Recently, Lawrence Heim – himself the author of the book “Killing Sustainability” – sent me this 17-page essay on “greenwishing.” It’s written by Duncan Austin – a former investment manager at a large sustainable investment firm – and traces the rise in investor & consumer interest in sustainability. While it seems like that might be a good thing, Duncan opines that pushing sustainability as a cost-free endeavor – or a half-baked profit-driver – is hurting the cause. Of course, here’s the current problem with trying to do it any other way:
Today, companies can only pursue sustainable behaviors that are profitable. This rules out many sustainability actions that corporations are uniquely positioned to offer–and used to provide–though certain initiatives can make the grade as long-term investments, with characteristic extended payback periods. Yet, corporate pronouncements of such long-term investment plans are precisely the klaxon calls that bring activist investors running to restore short-term profit-maximizing order.

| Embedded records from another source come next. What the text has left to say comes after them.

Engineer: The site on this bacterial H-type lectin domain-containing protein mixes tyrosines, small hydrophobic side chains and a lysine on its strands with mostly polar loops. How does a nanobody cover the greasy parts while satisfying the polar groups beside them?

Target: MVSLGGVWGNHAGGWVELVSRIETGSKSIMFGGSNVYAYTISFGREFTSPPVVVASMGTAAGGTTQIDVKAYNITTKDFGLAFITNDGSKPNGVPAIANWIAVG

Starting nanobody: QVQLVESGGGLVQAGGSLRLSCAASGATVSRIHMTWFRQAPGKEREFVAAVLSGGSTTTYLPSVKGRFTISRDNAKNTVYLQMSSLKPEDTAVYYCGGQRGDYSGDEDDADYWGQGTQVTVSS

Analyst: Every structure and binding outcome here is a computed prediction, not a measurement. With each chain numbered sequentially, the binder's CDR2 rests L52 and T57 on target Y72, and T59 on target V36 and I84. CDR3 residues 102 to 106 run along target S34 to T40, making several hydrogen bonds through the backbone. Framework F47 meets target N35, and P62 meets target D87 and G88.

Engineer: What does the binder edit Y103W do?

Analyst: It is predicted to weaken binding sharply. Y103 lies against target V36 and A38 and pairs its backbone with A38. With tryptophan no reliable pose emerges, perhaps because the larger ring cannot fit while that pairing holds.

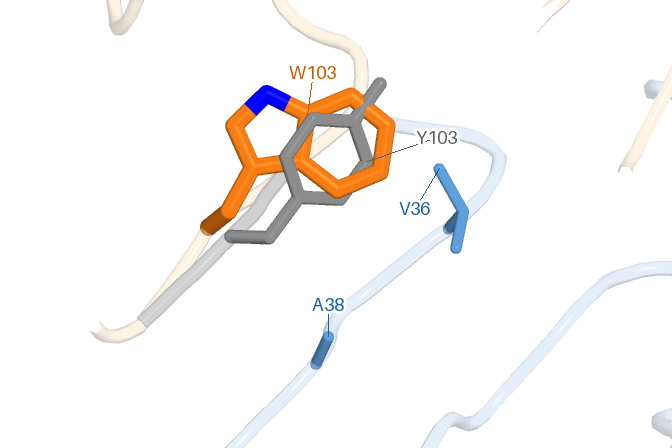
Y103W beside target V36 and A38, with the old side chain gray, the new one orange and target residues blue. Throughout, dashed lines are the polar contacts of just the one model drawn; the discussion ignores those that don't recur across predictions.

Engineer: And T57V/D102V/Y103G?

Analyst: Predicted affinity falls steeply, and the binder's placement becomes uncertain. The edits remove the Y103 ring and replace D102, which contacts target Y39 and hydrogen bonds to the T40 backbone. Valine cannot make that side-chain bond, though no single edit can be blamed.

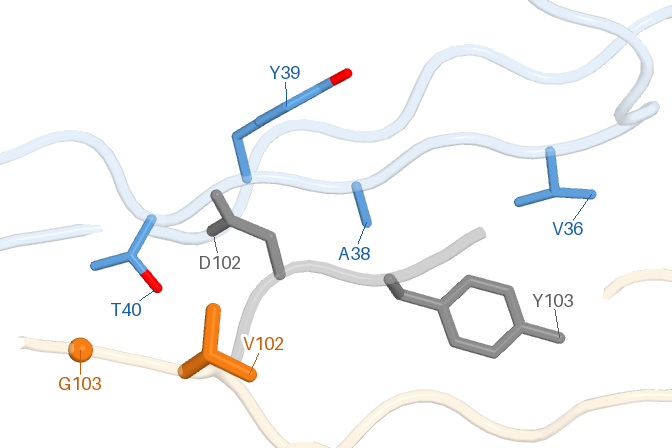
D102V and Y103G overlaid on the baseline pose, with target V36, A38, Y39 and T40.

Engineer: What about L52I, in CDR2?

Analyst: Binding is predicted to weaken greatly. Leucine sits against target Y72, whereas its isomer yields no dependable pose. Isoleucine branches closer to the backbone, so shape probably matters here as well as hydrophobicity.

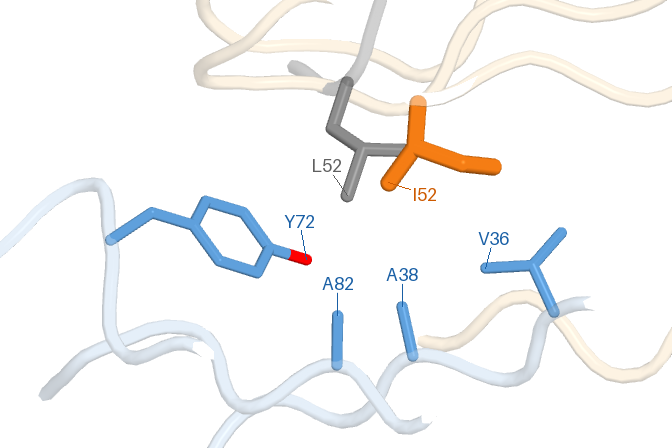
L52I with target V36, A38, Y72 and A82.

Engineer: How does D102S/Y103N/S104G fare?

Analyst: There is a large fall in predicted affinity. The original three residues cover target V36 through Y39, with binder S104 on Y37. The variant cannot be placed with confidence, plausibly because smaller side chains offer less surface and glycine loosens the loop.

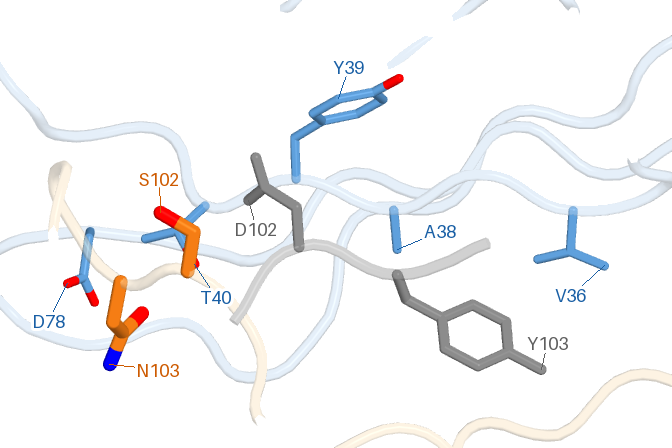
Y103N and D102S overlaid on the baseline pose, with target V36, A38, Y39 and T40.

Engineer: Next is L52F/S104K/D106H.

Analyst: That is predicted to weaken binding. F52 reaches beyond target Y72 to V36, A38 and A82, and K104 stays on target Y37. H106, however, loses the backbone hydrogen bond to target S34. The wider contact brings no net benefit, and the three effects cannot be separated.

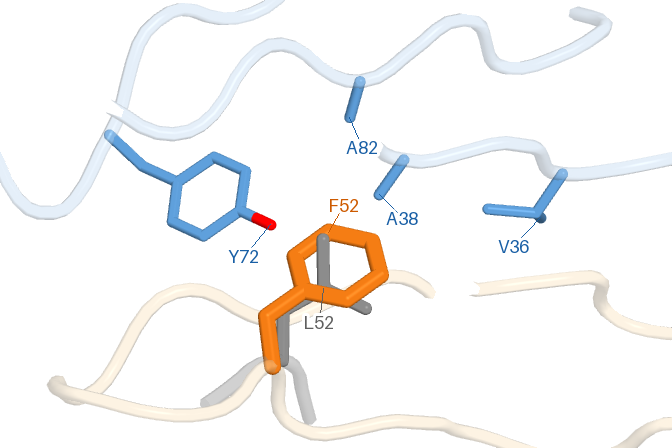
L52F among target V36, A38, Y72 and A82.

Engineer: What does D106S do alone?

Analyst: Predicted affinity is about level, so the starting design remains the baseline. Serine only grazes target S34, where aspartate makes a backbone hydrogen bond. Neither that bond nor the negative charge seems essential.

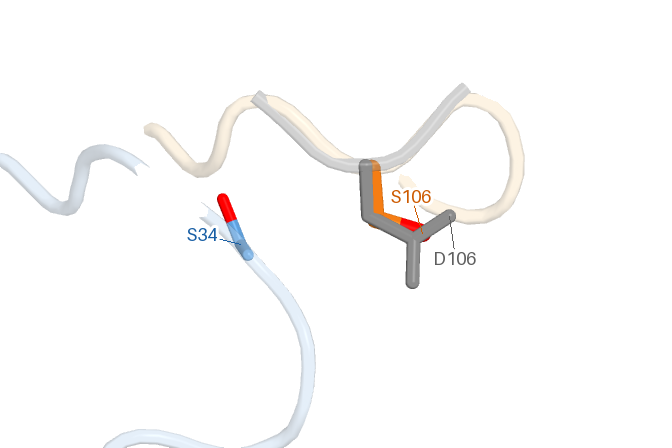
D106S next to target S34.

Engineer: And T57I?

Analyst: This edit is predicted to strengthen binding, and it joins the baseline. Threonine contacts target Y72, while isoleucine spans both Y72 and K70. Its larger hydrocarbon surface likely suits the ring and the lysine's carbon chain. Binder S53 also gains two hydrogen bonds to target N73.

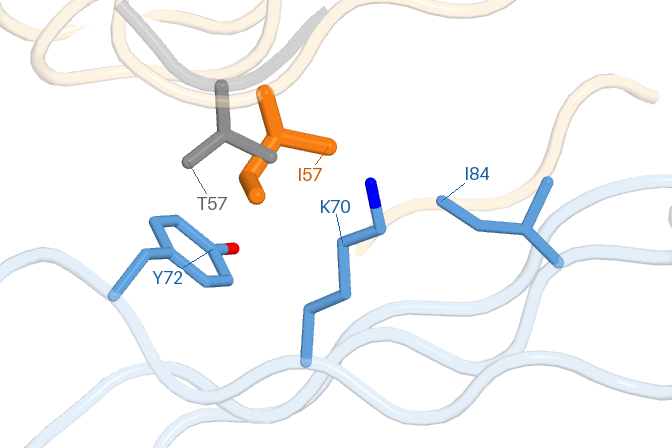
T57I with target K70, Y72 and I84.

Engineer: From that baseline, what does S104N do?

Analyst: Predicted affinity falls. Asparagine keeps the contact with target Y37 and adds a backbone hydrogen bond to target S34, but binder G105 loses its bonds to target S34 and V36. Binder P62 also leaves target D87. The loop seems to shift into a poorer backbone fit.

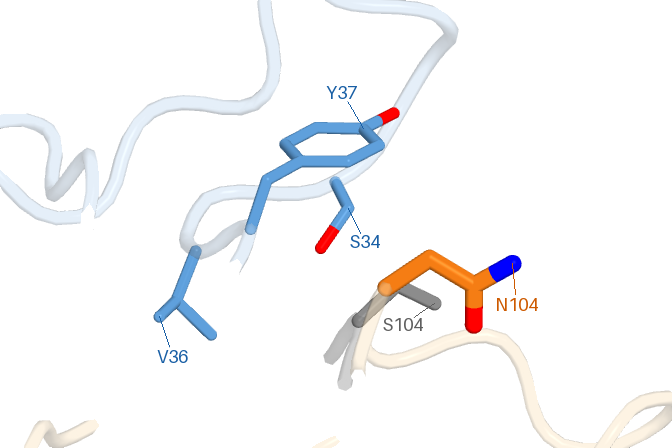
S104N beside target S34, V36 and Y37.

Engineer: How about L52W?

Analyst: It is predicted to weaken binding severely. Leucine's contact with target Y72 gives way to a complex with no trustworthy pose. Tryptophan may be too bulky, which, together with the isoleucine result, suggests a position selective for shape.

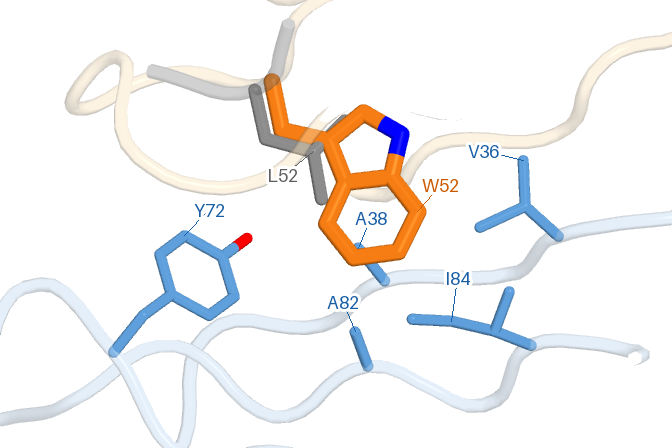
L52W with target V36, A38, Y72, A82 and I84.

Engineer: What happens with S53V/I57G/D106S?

So here we have some evidence that deep down, even the most ardent proponents of sustainability reporting know that those metrics are always going to be “second class” compared to financial figures (even though financials don’t reflect external costs). In other words, reporting on sustainability metrics isn’t the answer. Duncan calls on people in the sustainable business community to take a more collaborative approach – e.g. by prodding their companies to disclose political contributions, not lobbying against environmental protection policies and adding disclosure – but not the type we’ve been focused on:
The disclosure now required is not more detail about a company’s own greenhouse gas emissions or water use, but rather what companies publicly stand for regarding the changes in rules and prices needed for a more sustainable world–and what, exactly, they are doing about it. This is the critical question we must now ask our portfolio managers and corporations.
It’s an interesting idea and aligns with the BRT’s recent statements. A few companies are even forming “public policy” board committees . Investors & lawmakers will probably have to take up the mantle on this before directors would do anything drastic…but some companies might actually benefit from supporting legislation that “levels the playing field.”